** DATASET EXTRACT follows **
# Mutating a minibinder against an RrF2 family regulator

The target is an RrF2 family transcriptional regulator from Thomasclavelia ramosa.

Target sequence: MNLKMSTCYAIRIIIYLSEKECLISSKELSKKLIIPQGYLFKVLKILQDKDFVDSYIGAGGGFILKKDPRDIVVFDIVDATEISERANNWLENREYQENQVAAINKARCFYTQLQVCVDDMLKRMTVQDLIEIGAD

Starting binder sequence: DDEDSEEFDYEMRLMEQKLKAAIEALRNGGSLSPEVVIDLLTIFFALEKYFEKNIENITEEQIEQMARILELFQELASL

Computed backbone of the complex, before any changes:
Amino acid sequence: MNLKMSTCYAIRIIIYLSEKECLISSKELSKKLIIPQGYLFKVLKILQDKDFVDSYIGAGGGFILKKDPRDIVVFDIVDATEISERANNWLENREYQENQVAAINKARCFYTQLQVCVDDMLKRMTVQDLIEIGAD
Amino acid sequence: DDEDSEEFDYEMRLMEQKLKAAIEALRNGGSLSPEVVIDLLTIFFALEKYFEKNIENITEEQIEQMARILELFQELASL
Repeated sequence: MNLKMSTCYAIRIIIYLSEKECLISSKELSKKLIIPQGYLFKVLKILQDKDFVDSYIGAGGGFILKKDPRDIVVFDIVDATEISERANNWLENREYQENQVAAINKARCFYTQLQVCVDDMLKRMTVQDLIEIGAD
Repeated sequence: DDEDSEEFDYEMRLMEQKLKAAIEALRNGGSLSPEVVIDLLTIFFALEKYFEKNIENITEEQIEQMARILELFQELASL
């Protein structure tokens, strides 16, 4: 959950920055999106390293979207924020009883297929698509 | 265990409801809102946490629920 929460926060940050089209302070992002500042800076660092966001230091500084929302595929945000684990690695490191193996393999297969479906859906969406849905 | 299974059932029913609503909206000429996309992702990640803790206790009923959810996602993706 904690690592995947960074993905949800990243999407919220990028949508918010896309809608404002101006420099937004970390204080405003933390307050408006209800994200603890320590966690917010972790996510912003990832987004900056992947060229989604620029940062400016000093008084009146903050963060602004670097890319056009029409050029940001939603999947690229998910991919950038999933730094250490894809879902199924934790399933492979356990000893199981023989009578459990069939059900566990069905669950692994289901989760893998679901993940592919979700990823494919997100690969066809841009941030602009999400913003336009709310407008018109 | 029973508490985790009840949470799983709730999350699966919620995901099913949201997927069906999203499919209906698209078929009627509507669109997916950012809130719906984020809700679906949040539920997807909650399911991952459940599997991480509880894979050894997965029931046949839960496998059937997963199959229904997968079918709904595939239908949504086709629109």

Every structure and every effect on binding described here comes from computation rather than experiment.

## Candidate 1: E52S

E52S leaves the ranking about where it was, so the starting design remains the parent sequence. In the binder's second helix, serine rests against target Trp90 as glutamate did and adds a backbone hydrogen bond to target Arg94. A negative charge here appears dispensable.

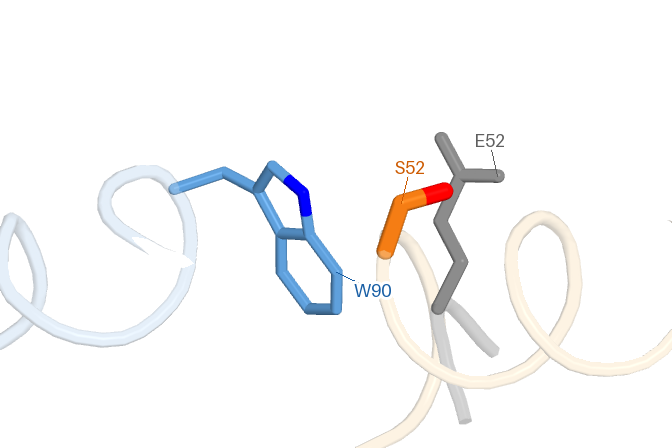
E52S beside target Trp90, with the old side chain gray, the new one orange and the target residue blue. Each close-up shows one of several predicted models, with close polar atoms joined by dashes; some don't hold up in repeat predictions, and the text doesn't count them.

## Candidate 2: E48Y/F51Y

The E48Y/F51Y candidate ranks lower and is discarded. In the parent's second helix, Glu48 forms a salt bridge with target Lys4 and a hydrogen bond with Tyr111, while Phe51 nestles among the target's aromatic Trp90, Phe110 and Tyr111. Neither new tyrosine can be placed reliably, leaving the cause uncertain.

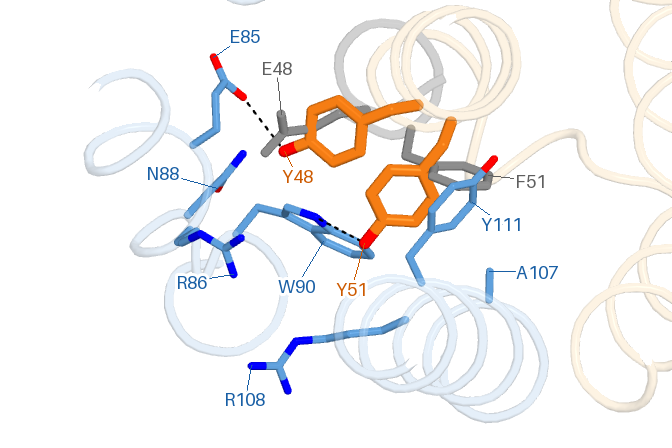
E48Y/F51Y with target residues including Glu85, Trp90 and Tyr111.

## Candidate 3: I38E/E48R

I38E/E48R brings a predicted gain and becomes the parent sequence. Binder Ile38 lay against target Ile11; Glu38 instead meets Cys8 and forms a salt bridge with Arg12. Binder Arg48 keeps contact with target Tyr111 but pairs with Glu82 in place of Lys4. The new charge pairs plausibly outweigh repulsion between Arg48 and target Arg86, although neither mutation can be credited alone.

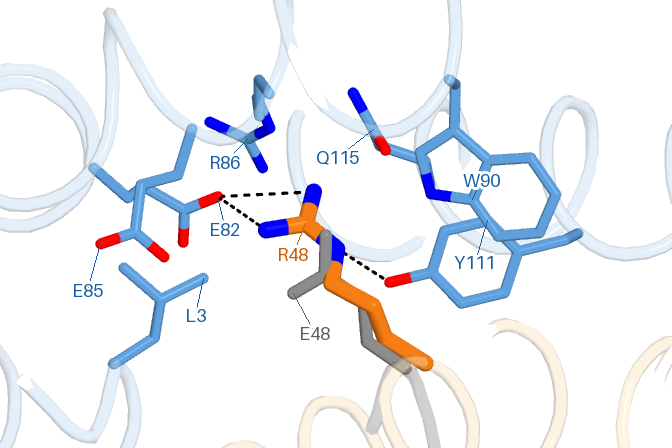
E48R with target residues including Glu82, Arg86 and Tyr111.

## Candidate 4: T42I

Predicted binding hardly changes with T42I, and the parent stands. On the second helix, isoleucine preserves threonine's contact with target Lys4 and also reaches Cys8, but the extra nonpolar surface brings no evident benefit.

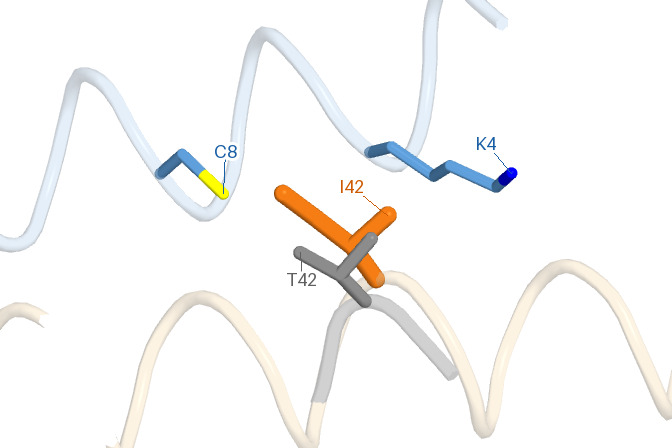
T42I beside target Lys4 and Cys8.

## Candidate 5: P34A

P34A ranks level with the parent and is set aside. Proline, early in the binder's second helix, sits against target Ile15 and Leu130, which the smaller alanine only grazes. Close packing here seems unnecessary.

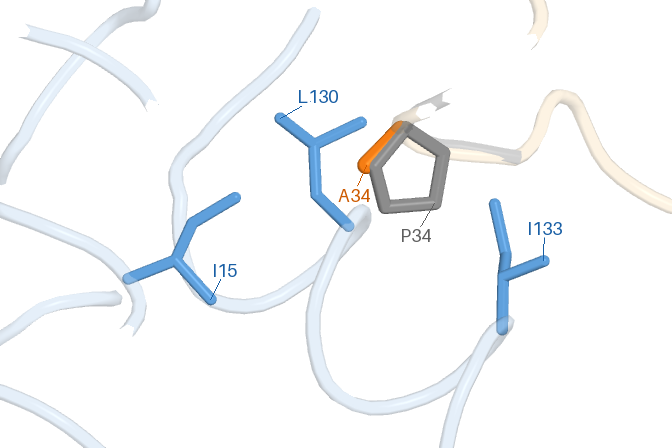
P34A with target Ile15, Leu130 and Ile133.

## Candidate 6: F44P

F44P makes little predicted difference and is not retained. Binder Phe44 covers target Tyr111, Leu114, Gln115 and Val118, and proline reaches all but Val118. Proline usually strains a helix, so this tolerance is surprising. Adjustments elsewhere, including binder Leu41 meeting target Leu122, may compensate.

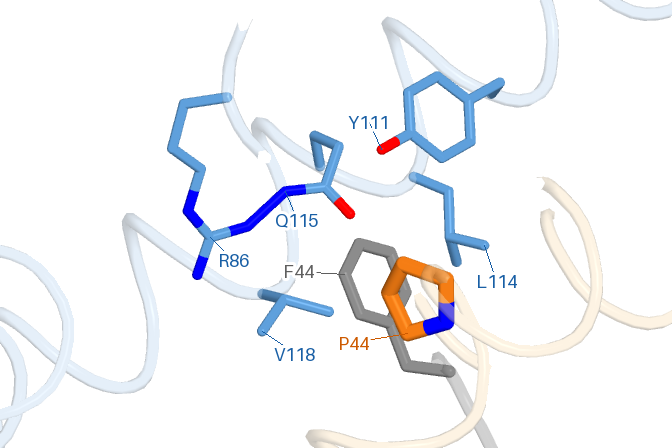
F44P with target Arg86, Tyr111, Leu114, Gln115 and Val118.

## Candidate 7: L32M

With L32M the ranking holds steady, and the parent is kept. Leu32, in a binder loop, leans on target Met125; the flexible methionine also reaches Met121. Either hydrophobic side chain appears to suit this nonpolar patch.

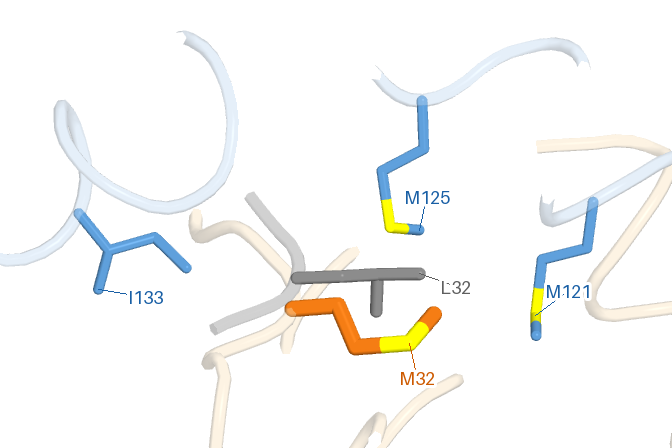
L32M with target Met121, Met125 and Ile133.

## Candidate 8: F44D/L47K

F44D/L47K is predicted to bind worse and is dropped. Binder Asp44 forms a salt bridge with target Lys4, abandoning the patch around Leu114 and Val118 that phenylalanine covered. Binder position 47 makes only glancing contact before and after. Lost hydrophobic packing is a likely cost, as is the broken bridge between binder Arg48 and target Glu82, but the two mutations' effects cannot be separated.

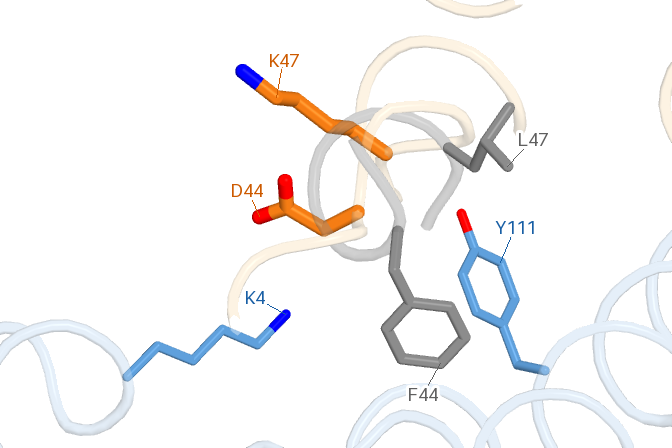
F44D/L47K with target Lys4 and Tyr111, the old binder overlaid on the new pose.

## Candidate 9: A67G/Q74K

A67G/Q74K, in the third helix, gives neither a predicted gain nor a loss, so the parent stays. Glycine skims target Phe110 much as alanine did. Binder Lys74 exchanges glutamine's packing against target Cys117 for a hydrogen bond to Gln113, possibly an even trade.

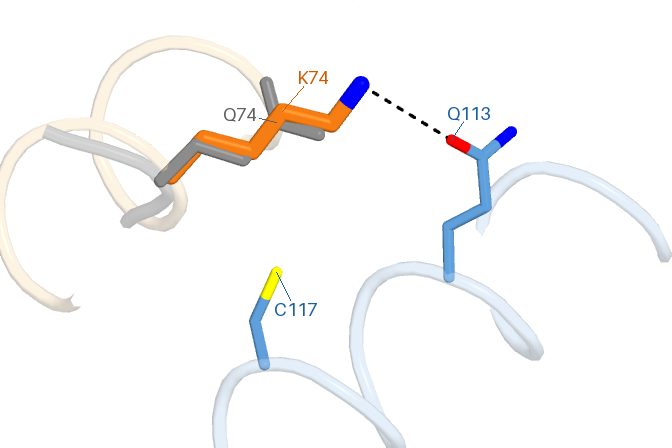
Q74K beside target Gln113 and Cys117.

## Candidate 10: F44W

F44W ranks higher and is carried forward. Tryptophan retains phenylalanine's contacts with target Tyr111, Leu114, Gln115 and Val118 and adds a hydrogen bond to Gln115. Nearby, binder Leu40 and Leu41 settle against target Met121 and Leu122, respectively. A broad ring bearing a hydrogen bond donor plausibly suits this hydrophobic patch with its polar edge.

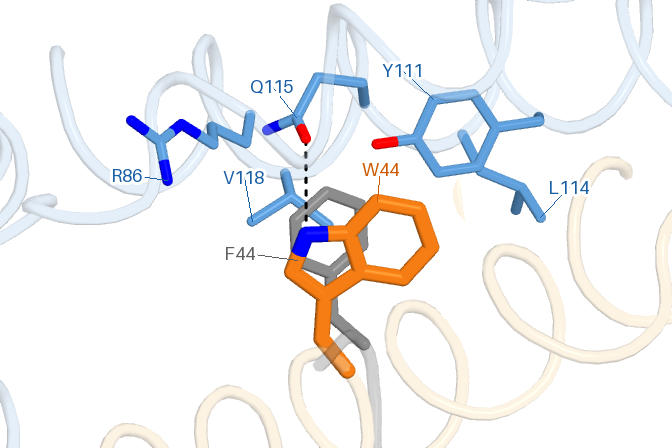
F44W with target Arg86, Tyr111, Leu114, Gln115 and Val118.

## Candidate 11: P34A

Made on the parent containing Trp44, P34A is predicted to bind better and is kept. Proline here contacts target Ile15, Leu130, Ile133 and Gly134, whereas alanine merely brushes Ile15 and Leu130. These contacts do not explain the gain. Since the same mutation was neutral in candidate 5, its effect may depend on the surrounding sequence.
** End of DATASET EXTRACT **
* TO DO:
Line by line, print the records exactly, leaving the pictures behind.

* ANSWER TO THIS PROBLEM:
# Mutating a minibinder against an RrF2 family regulator

The target is an RrF2 family transcriptional regulator from Thomasclavelia ramosa.

Target sequence: MNLKMSTCYAIRIIIYLSEKECLISSKELSKKLIIPQGYLFKVLKILQDKDFVDSYIGAGGGFILKKDPRDIVVFDIVDATEISERANNWLENREYQENQVAAINKARCFYTQLQVCVDDMLKRMTVQDLIEIGAD

Starting binder sequence: DDEDSEEFDYEMRLMEQKLKAAIEALRNGGSLSPEVVIDLLTIFFALEKYFEKNIENITEEQIEQMARILELFQELASL

Computed backbone of the complex, before any changes:
Amino acid sequence: MNLKMSTCYAIRIIIYLSEKECLISSKELSKKLIIPQGYLFKVLKILQDKDFVDSYIGAGGGFILKKDPRDIVVFDIVDATEISERANNWLENREYQENQVAAINKARCFYTQLQVCVDDMLKRMTVQDLIEIGAD
Amino acid sequence: DDEDSEEFDYEMRLMEQKLKAAIEALRNGGSLSPEVVIDLLTIFFALEKYFEKNIENITEEQIEQMARILELFQELASL
Repeated sequence: MNLKMSTCYAIRIIIYLSEKECLISSKELSKKLIIPQGYLFKVLKILQDKDFVDSYIGAGGGFILKKDPRDIVVFDIVDATEISERANNWLENREYQENQVAAINKARCFYTQLQVCVDDMLKRMTVQDLIEIGAD
Repeated sequence: DDEDSEEFDYEMRLMEQKLKAAIEALRNGGSLSPEVVIDLLTIFFALEKYFEKNIENITEEQIEQMARILELFQELASL
């Protein structure tokens, strides 16, 4: 959950920055999106390293979207924020009883297929698509 | 265990409801809102946490629920 929460926060940050089209302070992002500042800076660092966001230091500084929302595929945000684990690695490191193996393999297969479906859906969406849905 | 299974059932029913609503909206000429996309992702990640803790206790009923959810996602993706 904690690592995947960074993905949800990243999407919220990028949508918010896309809608404002101006420099937004970390204080405003933390307050408006209800994200603890320590966690917010972790996510912003990832987004900056992947060229989604620029940062400016000093008084009146903050963060602004670097890319056009029409050029940001939603999947690229998910991919950038999933730094250490894809879902199924934790399933492979356990000893199981023989009578459990069939059900566990069905669950692994289901989760893998679901993940592919979700990823494919997100690969066809841009941030602009999400913003336009709310407008018109 | 029973508490985790009840949470799983709730999350699966919620995901099913949201997927069906999203499919209906698209078929009627509507669109997916950012809130719906984020809700679906949040539920997807909650399911991952459940599997991480509880894979050894997965029931046949839960496998059937997963199959229904997968079918709904595939239908949504086709629109």

Every structure and every effect on binding described here comes from computation rather than experiment.

## Candidate 1: E52S

E52S leaves the ranking about where it was, so the starting design remains the parent sequence. In the binder's second helix, serine rests against target Trp90 as glutamate did and adds a backbone hydrogen bond to target Arg94. A negative charge here appears dispensable.

E52S beside target Trp90, with the old side chain gray, the new one orange and the target residue blue. Each close-up shows one of several predicted models, with close polar atoms joined by dashes; some don't hold up in repeat predictions, and the text doesn't count them.

## Candidate 2: E48Y/F51Y

The E48Y/F51Y candidate ranks lower and is discarded. In the parent's second helix, Glu48 forms a salt bridge with target Lys4 and a hydrogen bond with Tyr111, while Phe51 nestles among the target's aromatic Trp90, Phe110 and Tyr111. Neither new tyrosine can be placed reliably, leaving the cause uncertain.

E48Y/F51Y with target residues including Glu85, Trp90 and Tyr111.

## Candidate 3: I38E/E48R

I38E/E48R brings a predicted gain and becomes the parent sequence. Binder Ile38 lay against target Ile11; Glu38 instead meets Cys8 and forms a salt bridge with Arg12. Binder Arg48 keeps contact with target Tyr111 but pairs with Glu82 in place of Lys4. The new charge pairs plausibly outweigh repulsion between Arg48 and target Arg86, although neither mutation can be credited alone.

E48R with target residues including Glu82, Arg86 and Tyr111.

## Candidate 4: T42I

Predicted binding hardly changes with T42I, and the parent stands. On the second helix, isoleucine preserves threonine's contact with target Lys4 and also reaches Cys8, but the extra nonpolar surface brings no evident benefit.

T42I beside target Lys4 and Cys8.

## Candidate 5: P34A

P34A ranks level with the parent and is set aside. Proline, early in the binder's second helix, sits against target Ile15 and Leu130, which the smaller alanine only grazes. Close packing here seems unnecessary.

P34A with target Ile15, Leu130 and Ile133.

## Candidate 6: F44P

F44P makes little predicted difference and is not retained. Binder Phe44 covers target Tyr111, Leu114, Gln115 and Val118, and proline reaches all but Val118. Proline usually strains a helix, so this tolerance is surprising. Adjustments elsewhere, including binder Leu41 meeting target Leu122, may compensate.

F44P with target Arg86, Tyr111, Leu114, Gln115 and Val118.

## Candidate 7: L32M

With L32M the ranking holds steady, and the parent is kept. Leu32, in a binder loop, leans on target Met125; the flexible methionine also reaches Met121. Either hydrophobic side chain appears to suit this nonpolar patch.

L32M with target Met121, Met125 and Ile133.

## Candidate 8: F44D/L47K

F44D/L47K is predicted to bind worse and is dropped. Binder Asp44 forms a salt bridge with target Lys4, abandoning the patch around Leu114 and Val118 that phenylalanine covered. Binder position 47 makes only glancing contact before and after. Lost hydrophobic packing is a likely cost, as is the broken bridge between binder Arg48 and target Glu82, but the two mutations' effects cannot be separated.

F44D/L47K with target Lys4 and Tyr111, the old binder overlaid on the new pose.

## Candidate 9: A67G/Q74K

A67G/Q74K, in the third helix, gives neither a predicted gain nor a loss, so the parent stays. Glycine skims target Phe110 much as alanine did. Binder Lys74 exchanges glutamine's packing against target Cys117 for a hydrogen bond to Gln113, possibly an even trade.

Q74K beside target Gln113 and Cys117.

## Candidate 10: F44W

F44W ranks higher and is carried forward. Tryptophan retains phenylalanine's contacts with target Tyr111, Leu114, Gln115 and Val118 and adds a hydrogen bond to Gln115. Nearby, binder Leu40 and Leu41 settle against target Met121 and Leu122, respectively. A broad ring bearing a hydrogen bond donor plausibly suits this hydrophobic patch with its polar edge.

F44W with target Arg86, Tyr111, Leu114, Gln115 and Val118.

## Candidate 11: P34A

Made on the parent containing Trp44, P34A is predicted to bind better and is kept. Proline here contacts target Ile15, Leu130, Ile133 and Gly134, whereas alanine merely brushes Ile15 and Leu130. These contacts do not explain the gain. Since the same mutation was neutral in candidate 5, its effect may depend on the surrounding sequence.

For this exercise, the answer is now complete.